* _EXERCISE INSTRUCTIONS_:
Check every line of the data for the string "pair" and copy the ones that have it.
[EXCERPTED RECORDS Boundary: Start]
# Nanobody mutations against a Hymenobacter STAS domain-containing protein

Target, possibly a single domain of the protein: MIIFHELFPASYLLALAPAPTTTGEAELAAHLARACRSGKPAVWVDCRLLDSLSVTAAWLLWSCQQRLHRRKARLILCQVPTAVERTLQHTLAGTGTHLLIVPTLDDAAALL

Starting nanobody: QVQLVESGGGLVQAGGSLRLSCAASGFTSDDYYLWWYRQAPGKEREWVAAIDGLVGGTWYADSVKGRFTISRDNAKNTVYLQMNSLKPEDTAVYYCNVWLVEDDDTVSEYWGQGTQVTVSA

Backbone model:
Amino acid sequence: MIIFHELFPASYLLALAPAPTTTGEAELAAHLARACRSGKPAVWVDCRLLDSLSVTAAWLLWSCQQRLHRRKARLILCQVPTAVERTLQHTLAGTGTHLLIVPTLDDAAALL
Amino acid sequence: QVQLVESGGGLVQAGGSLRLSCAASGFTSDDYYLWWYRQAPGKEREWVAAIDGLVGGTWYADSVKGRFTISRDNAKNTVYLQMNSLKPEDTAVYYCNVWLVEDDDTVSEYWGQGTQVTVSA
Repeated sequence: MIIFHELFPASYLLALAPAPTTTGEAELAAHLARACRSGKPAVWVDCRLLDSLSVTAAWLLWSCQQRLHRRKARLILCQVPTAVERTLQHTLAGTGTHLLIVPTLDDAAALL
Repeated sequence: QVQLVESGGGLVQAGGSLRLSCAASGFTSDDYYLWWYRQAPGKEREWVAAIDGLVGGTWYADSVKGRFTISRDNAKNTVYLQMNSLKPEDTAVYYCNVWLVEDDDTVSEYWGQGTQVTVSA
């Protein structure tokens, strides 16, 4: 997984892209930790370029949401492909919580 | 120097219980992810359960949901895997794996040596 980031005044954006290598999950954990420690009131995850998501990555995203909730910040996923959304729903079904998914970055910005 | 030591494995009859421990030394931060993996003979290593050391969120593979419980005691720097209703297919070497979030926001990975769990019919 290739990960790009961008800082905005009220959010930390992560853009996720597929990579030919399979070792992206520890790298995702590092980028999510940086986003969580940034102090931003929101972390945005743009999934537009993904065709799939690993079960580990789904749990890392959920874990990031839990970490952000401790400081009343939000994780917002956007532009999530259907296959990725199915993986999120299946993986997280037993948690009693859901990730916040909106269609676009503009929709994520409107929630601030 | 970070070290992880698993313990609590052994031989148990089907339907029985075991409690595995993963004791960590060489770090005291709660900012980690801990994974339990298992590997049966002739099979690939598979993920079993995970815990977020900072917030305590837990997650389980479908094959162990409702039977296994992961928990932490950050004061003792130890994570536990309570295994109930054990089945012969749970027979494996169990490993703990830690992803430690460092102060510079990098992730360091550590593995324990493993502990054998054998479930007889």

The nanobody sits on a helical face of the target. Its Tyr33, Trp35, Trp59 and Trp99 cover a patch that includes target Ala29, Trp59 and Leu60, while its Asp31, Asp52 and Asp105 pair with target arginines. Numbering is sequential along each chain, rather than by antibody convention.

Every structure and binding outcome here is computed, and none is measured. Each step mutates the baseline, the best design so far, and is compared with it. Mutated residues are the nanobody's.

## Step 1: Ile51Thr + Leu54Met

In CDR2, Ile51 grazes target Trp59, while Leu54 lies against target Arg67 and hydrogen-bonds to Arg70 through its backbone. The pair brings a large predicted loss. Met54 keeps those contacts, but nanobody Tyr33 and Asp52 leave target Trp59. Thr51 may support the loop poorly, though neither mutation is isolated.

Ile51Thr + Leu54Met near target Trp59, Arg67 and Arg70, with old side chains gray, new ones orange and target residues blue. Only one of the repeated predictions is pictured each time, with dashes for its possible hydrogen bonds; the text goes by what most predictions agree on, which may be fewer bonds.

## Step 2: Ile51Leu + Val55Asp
[EXCERPTED RECORDS Boundary: End]
* _SOLUTION_:
The nanobody sits on a helical face of the target. Its Tyr33, Trp35, Trp59 and Trp99 cover a patch that includes target Ala29, Trp59 and Leu60, while its Asp31, Asp52 and Asp105 pair with target arginines. Numbering is sequential along each chain, rather than by antibody convention.
In CDR2, Ile51 grazes target Trp59, while Leu54 lies against target Arg67 and hydrogen-bonds to Arg70 through its backbone. The pair brings a large predicted loss. Met54 keeps those contacts, but nanobody Tyr33 and Asp52 leave target Trp59. Thr51 may support the loop poorly, though neither mutation is isolated.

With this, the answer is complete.